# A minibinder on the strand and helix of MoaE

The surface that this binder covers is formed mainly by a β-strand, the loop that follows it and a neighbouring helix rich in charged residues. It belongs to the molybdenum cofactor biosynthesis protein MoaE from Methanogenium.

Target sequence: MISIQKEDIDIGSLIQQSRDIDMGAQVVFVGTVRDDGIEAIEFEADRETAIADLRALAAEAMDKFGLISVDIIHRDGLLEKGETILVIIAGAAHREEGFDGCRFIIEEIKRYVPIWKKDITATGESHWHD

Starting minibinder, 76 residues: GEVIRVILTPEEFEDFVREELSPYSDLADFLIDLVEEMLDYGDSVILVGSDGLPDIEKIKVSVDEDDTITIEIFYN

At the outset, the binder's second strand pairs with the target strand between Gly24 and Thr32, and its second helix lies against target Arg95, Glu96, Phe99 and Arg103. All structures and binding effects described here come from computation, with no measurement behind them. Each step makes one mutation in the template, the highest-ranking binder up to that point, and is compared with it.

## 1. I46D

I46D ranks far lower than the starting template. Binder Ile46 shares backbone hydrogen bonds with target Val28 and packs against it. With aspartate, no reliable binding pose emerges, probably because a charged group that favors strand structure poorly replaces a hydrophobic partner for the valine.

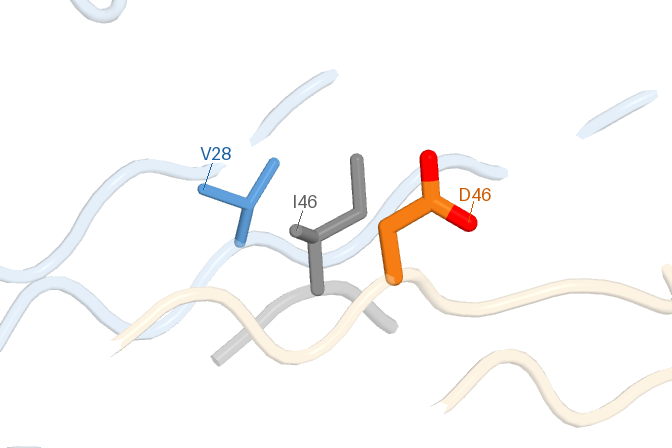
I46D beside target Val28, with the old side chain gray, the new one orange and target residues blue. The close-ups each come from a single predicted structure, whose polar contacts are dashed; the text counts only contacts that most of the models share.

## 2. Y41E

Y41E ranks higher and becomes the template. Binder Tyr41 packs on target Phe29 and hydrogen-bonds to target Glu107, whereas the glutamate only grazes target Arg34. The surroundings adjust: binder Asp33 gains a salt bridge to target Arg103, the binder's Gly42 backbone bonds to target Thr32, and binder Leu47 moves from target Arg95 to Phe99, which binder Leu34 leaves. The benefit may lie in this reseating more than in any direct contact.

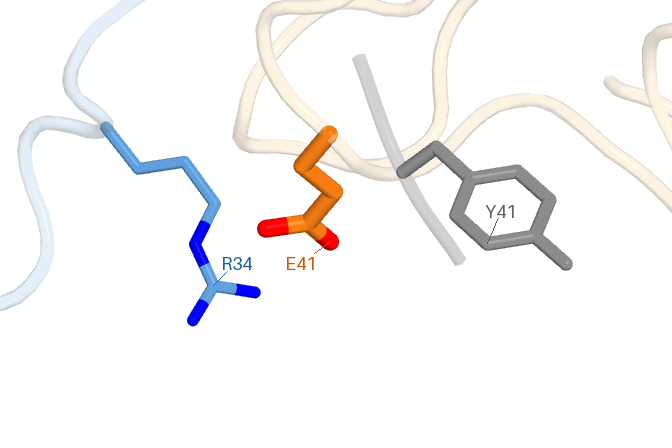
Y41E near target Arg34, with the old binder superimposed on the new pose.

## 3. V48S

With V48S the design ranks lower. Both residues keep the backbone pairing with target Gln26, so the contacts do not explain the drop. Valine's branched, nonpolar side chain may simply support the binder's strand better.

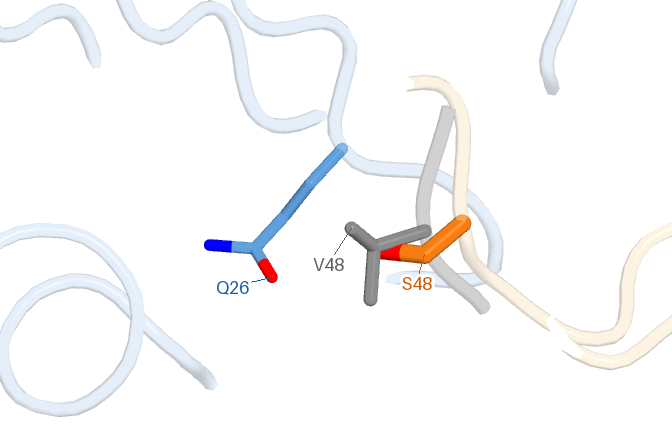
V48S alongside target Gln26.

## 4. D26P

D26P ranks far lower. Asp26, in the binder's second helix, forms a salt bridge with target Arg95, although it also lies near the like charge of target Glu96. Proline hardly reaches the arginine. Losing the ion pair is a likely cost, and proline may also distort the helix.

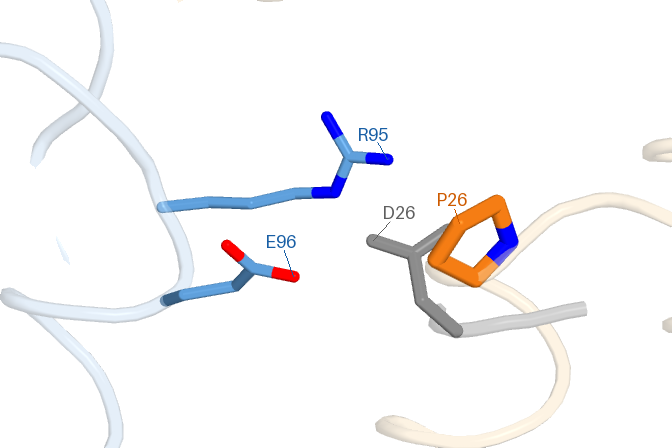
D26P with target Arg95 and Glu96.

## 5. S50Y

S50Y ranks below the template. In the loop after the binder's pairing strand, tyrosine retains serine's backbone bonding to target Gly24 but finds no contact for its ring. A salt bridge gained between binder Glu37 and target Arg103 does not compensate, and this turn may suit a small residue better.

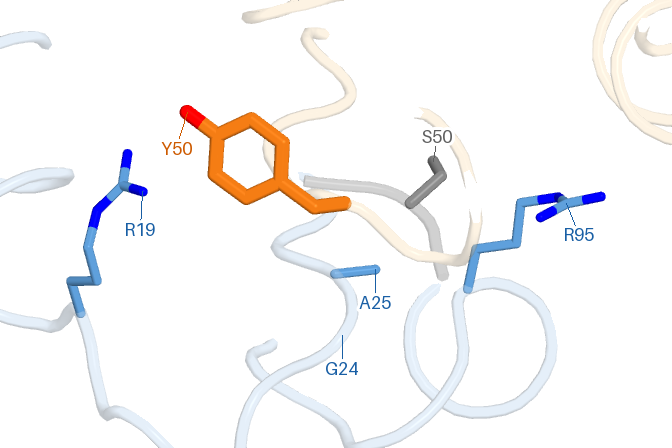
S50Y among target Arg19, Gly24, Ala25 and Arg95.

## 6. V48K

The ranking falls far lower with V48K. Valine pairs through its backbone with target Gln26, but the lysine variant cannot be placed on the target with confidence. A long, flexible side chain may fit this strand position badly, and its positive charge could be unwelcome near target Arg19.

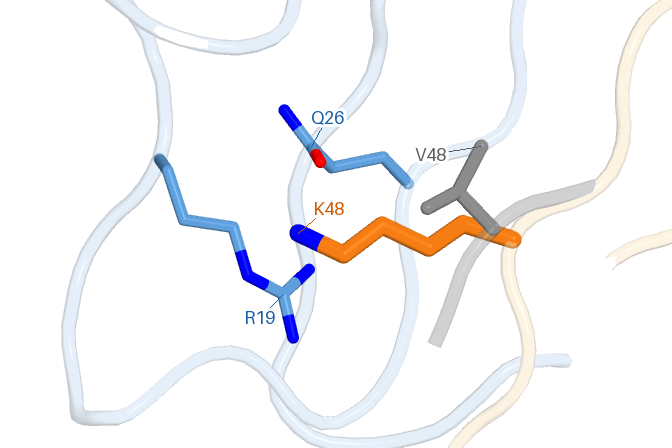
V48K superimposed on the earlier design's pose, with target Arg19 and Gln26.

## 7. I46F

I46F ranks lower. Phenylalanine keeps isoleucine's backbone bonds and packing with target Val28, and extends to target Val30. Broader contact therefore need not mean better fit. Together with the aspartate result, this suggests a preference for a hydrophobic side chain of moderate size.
-------
§ **Task requirements**
Say how many lines in the records contain the string "design", and say nothing else.

§ **Solved problem**
2